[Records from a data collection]
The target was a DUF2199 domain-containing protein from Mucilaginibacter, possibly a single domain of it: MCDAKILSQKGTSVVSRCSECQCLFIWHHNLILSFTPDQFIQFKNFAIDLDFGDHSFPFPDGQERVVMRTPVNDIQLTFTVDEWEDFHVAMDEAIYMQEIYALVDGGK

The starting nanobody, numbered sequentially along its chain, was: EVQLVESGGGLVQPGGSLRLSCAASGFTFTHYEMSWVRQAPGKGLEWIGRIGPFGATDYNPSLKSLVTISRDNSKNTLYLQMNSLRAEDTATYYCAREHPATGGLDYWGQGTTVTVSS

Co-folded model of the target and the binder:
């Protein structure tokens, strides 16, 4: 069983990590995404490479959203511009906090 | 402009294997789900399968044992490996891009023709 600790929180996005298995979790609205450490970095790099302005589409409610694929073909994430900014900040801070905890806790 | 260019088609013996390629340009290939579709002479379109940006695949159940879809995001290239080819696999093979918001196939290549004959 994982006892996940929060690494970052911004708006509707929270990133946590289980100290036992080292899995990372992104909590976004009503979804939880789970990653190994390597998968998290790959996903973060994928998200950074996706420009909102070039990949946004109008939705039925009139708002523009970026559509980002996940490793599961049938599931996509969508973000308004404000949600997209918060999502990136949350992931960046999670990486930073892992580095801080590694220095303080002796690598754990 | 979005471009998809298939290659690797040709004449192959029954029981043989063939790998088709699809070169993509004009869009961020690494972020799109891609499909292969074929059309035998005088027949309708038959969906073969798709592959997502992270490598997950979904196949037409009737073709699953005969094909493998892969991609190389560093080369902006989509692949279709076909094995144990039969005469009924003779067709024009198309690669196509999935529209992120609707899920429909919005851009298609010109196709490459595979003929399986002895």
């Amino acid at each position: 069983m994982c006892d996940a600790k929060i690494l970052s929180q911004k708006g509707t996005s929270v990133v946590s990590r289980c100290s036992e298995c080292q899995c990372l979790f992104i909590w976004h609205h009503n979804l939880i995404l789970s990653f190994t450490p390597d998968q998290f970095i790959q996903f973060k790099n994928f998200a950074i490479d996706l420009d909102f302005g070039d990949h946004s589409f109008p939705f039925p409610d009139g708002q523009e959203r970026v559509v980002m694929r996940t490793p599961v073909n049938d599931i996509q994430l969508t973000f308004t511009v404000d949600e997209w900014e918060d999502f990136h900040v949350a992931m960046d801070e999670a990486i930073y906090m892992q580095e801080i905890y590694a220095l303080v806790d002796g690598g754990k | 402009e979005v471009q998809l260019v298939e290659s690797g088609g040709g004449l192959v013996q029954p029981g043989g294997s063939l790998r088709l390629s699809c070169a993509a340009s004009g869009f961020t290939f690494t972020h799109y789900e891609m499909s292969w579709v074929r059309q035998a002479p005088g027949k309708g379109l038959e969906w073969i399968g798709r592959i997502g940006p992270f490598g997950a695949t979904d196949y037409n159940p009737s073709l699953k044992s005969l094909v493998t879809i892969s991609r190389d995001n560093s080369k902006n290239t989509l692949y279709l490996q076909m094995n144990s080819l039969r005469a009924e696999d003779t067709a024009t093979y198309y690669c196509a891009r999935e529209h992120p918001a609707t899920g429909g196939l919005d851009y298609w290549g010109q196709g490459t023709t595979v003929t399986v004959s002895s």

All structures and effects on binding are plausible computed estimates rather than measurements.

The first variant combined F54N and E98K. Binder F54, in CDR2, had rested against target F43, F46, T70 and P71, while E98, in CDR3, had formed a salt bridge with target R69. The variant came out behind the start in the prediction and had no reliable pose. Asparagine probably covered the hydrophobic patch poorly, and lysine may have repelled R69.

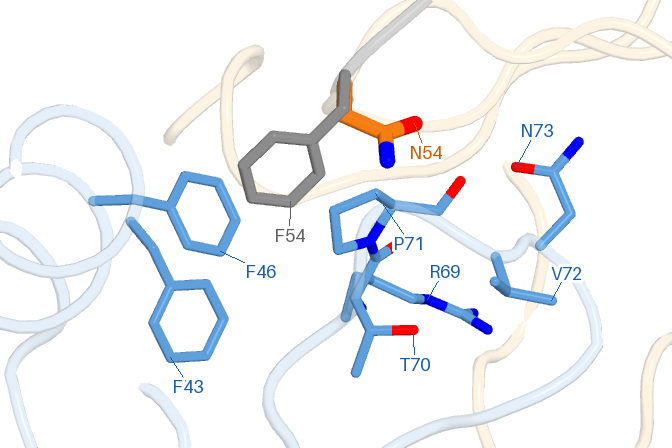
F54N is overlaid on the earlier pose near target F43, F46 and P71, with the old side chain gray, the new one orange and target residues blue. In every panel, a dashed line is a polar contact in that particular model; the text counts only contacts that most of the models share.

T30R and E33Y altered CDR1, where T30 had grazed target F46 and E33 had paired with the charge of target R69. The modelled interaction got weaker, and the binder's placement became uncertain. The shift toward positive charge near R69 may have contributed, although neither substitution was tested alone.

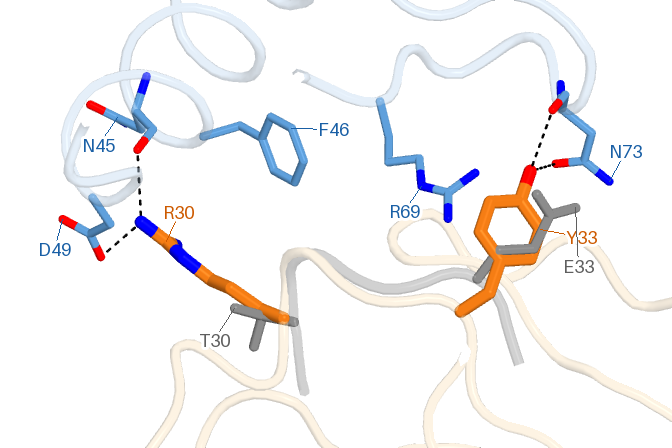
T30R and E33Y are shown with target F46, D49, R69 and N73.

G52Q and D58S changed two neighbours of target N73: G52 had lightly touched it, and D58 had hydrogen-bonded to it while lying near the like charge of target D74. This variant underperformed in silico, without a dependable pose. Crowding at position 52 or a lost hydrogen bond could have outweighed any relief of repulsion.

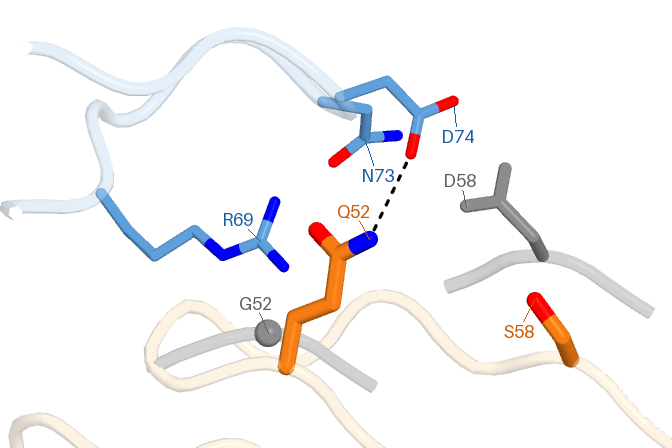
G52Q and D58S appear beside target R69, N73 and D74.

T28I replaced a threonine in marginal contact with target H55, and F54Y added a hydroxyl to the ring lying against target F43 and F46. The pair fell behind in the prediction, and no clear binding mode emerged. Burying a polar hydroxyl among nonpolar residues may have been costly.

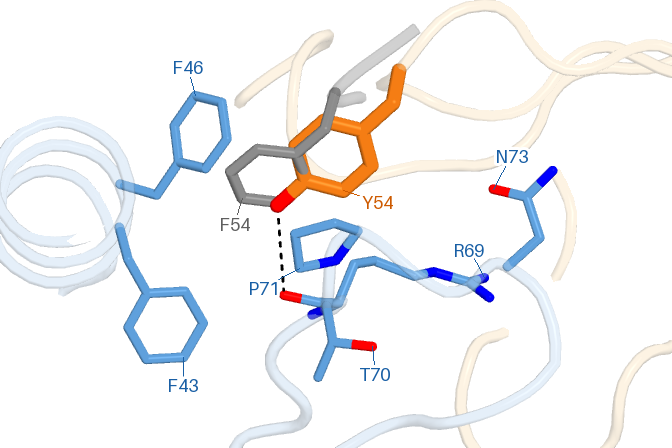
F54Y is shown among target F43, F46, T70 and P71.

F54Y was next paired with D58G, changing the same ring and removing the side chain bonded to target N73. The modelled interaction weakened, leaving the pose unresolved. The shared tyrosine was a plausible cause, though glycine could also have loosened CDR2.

◆ **The problem**
Please give back the records exactly as written, beginning at the first line and including the line that holds "Co-folded model of" as the last.

◆ **Task response**
The target was a DUF2199 domain-containing protein from Mucilaginibacter, possibly a single domain of it: MCDAKILSQKGTSVVSRCSECQCLFIWHHNLILSFTPDQFIQFKNFAIDLDFGDHSFPFPDGQERVVMRTPVNDIQLTFTVDEWEDFHVAMDEAIYMQEIYALVDGGK

The starting nanobody, numbered sequentially along its chain, was: EVQLVESGGGLVQPGGSLRLSCAASGFTFTHYEMSWVRQAPGKGLEWIGRIGPFGATDYNPSLKSLVTISRDNSKNTLYLQMNSLRAEDTATYYCAREHPATGGLDYWGQGTTVTVSS

Co-folded model of the target and the binder:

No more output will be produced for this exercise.